Protein targets include:
Receptors
Ion channels
Enzymes
Carrier proteins
Except antitumour drugs that bind to DNA
Drug receptor complex
- A drug-receptor complex forms when a drug (ligand) binds to a specific macromolecule (receptor), initiating a biological response.
- These interactions are often reversible, and the magnitude of the response is proportional to the number of occupied receptors
- Most receptors have naturally occurring molecules that bind to them - Endogenous (occurs naturally, made inside the patient)
- Molecules can be designed to bind to the same receptor - Exogenous (Introduced from outside the patient)
- Endorphins (endogenous), Morphine (exogenous)- bind to opioid Mu receptors to relieve pain
Lock and key hypotesis
- The shape of the drug complements the shape of the receptor
Chemical specicifity
Affinity
The ‘strength’ of the binding between the drug and the receptor
Receptor superfamilies
- Membrane
- Ligand gated ion channels
- GPCR
- Integral tyrosine kinase linked receptors
- Intracellular
- Nuclear receptors
Ligand-gated ion channels (ionotropic receptors)
- Ligand binds to receptor causes either hyperpolarisation or depolarisation leading to cellular effect
- Example= ACh (agonist= pilocarpine, antagonist= atropine/solifenacin)
- Miliseconds
G-Protein Coupled Receptors (GPCRs)
- A signaling molecule binds to the GPCR. The GPCR changes shape.
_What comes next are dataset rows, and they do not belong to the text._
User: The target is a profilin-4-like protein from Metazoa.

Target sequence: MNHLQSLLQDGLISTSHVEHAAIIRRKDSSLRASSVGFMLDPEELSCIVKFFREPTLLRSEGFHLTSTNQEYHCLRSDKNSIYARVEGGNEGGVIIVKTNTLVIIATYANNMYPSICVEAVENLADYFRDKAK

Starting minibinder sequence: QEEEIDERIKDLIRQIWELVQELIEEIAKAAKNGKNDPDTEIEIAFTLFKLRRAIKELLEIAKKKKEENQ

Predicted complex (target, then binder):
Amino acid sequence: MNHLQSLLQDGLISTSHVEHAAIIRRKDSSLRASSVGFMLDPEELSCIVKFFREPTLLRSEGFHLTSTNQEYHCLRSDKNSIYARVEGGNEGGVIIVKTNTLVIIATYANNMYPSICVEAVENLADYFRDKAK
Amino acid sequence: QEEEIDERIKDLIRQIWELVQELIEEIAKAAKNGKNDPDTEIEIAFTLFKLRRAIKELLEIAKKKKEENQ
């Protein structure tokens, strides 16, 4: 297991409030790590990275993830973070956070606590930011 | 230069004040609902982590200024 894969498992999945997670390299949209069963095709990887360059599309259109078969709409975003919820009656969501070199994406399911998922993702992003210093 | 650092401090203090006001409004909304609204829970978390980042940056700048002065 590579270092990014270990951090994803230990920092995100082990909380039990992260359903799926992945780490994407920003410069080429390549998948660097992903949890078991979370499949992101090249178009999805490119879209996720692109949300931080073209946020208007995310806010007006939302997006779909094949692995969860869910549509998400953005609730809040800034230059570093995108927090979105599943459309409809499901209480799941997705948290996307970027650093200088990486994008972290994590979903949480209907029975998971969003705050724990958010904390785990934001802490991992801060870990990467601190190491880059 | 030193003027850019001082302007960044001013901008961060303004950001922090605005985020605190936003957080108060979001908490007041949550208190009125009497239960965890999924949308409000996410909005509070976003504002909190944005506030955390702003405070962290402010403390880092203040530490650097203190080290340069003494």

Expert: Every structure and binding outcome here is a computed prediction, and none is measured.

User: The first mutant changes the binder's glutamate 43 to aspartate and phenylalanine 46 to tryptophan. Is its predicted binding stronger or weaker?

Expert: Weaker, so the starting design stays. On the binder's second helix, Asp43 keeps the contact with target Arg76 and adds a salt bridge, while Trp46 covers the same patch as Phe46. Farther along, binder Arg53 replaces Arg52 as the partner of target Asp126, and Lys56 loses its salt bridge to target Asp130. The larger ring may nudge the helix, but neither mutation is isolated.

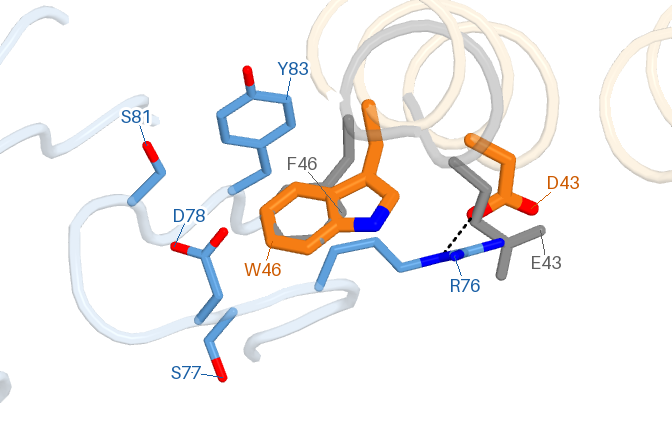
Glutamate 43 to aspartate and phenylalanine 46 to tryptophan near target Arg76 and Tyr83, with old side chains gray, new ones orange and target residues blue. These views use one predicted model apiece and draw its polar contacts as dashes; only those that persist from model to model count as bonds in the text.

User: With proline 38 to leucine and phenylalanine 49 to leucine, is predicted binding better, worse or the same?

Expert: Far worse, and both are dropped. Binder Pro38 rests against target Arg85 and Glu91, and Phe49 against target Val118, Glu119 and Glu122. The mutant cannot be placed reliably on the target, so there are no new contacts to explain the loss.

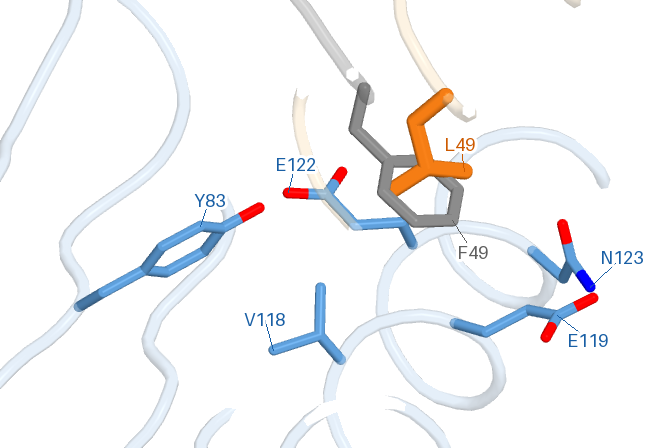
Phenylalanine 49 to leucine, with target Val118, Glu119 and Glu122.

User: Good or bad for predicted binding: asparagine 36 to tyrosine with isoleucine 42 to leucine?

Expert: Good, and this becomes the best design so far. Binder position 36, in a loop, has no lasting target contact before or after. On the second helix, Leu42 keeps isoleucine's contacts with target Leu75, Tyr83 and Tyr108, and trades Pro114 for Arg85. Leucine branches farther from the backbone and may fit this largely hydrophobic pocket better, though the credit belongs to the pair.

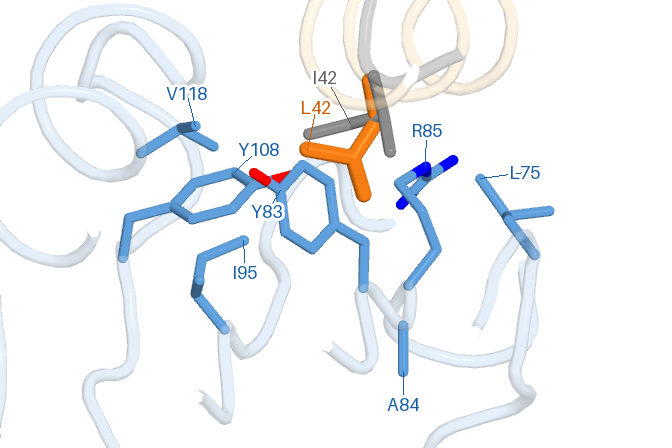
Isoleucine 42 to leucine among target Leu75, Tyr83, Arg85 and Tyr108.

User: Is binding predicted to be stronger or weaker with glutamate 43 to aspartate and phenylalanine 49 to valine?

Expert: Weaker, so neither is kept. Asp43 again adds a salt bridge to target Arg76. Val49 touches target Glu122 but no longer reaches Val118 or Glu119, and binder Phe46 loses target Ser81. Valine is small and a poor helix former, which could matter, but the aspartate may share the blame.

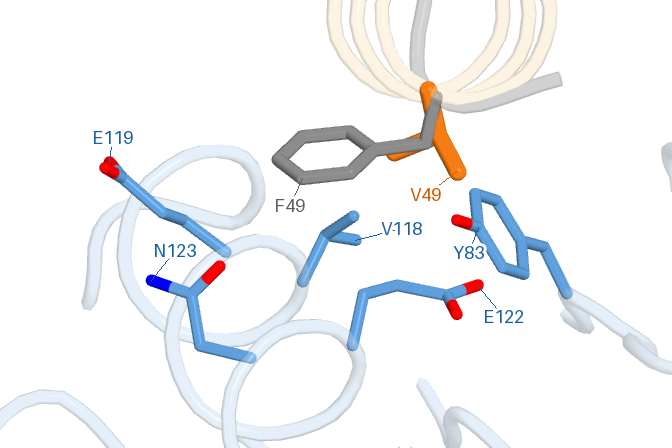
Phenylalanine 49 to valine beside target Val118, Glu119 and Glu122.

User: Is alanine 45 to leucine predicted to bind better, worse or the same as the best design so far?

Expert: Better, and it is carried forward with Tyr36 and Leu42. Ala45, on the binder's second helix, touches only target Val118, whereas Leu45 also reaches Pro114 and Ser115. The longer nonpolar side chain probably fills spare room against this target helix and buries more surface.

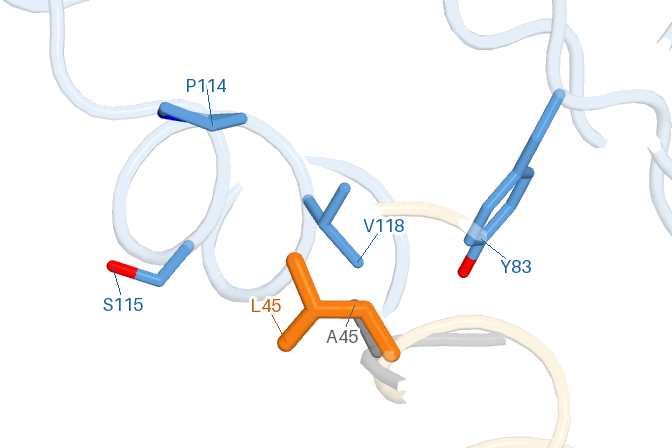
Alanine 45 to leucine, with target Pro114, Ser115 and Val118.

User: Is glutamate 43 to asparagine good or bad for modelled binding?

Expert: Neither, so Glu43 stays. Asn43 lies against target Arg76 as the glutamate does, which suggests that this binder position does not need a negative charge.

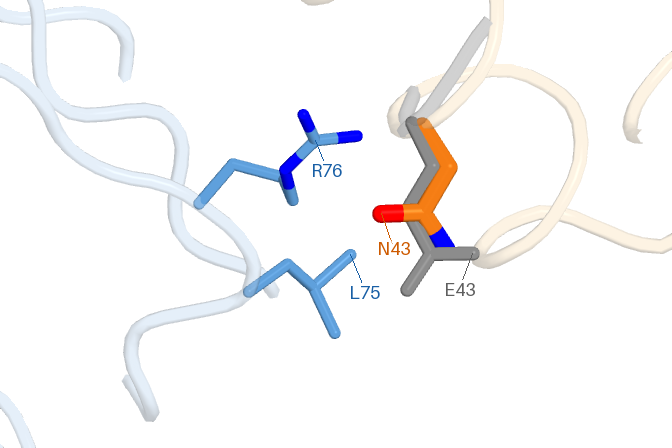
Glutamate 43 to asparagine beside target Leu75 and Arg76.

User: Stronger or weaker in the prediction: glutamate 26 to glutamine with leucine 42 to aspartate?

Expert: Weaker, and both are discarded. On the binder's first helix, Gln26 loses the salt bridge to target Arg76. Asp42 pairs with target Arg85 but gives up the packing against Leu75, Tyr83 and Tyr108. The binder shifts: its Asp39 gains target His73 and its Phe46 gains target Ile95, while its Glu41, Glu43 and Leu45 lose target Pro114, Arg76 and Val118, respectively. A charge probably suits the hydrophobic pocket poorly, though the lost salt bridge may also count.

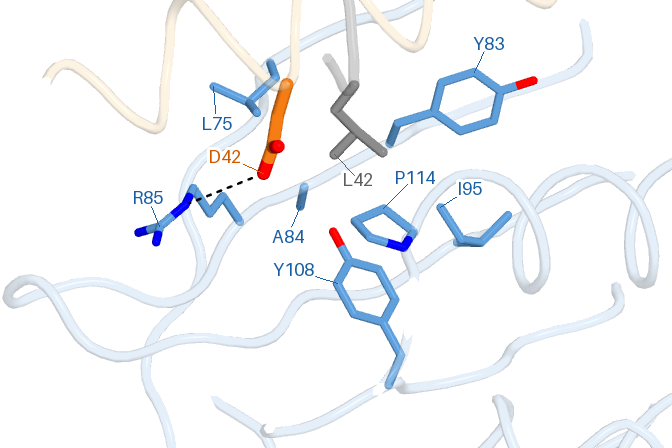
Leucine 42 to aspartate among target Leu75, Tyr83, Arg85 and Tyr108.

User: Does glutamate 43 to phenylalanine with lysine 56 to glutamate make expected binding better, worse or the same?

The GPCR activates a G protein. The G protein activates second messengers. The second messengers trigger a series of events that change cell function (adrenoreceptors= salbutamol)
- Seconds
Kinase-linked receptors
- Tyrosine kinase receptors (RTKs) are transmembrane proteins that, upon ligand binding, activate their intracellular tyrosine kinase domain, leading to a cascade of protein phosphorylation events that transmit signals to the cell nucleus, regulating processes like growth, differentiation, and metabolism
- Brumetanib is an example
Nuclear receptors
- Nuclear receptors are ligand-activated transcription factors that, upon binding to specific ligands (like hormones), translocate to the nucleus, bind to DNA response elements, and regulate gene expression, influencing various biological processes
- Oestrogen, thyroid hormone
Effect of adrenoreceptors in different tissues
Agonists, antagonists and partials
- ** Agonists: are drugs that bind to their target receptor and produce
the desired response.
Partial agonists: bind to the target and activate them but produce a response that is less than that which we would expect from a full agonist
Antagonists:** have affinity for the receptor and bind to it but have no efficacy
Antagonists
Competitive: drugs that bind to the chemical target and prevent
activation by the normal target agent. e.g. naloxone at Mu opioid receptor
Non-competitive: drugs that do not necessarily bind to the chemical target but at some other point in the chain of events to block target activation. e.g. ketamine at NMDA receptors
Irreversible: drug binds to the receptor so strongly that it permanently deactivates the receptor. e.g. aspirin at COX
Chemical: the agonist and the antagonist bind together rather than
either binding to a receptor. The agonist is thus, deactivated. Ca + doxycycline
Physiological: bind to a different receptor for another physiological action that counteracts the first drug.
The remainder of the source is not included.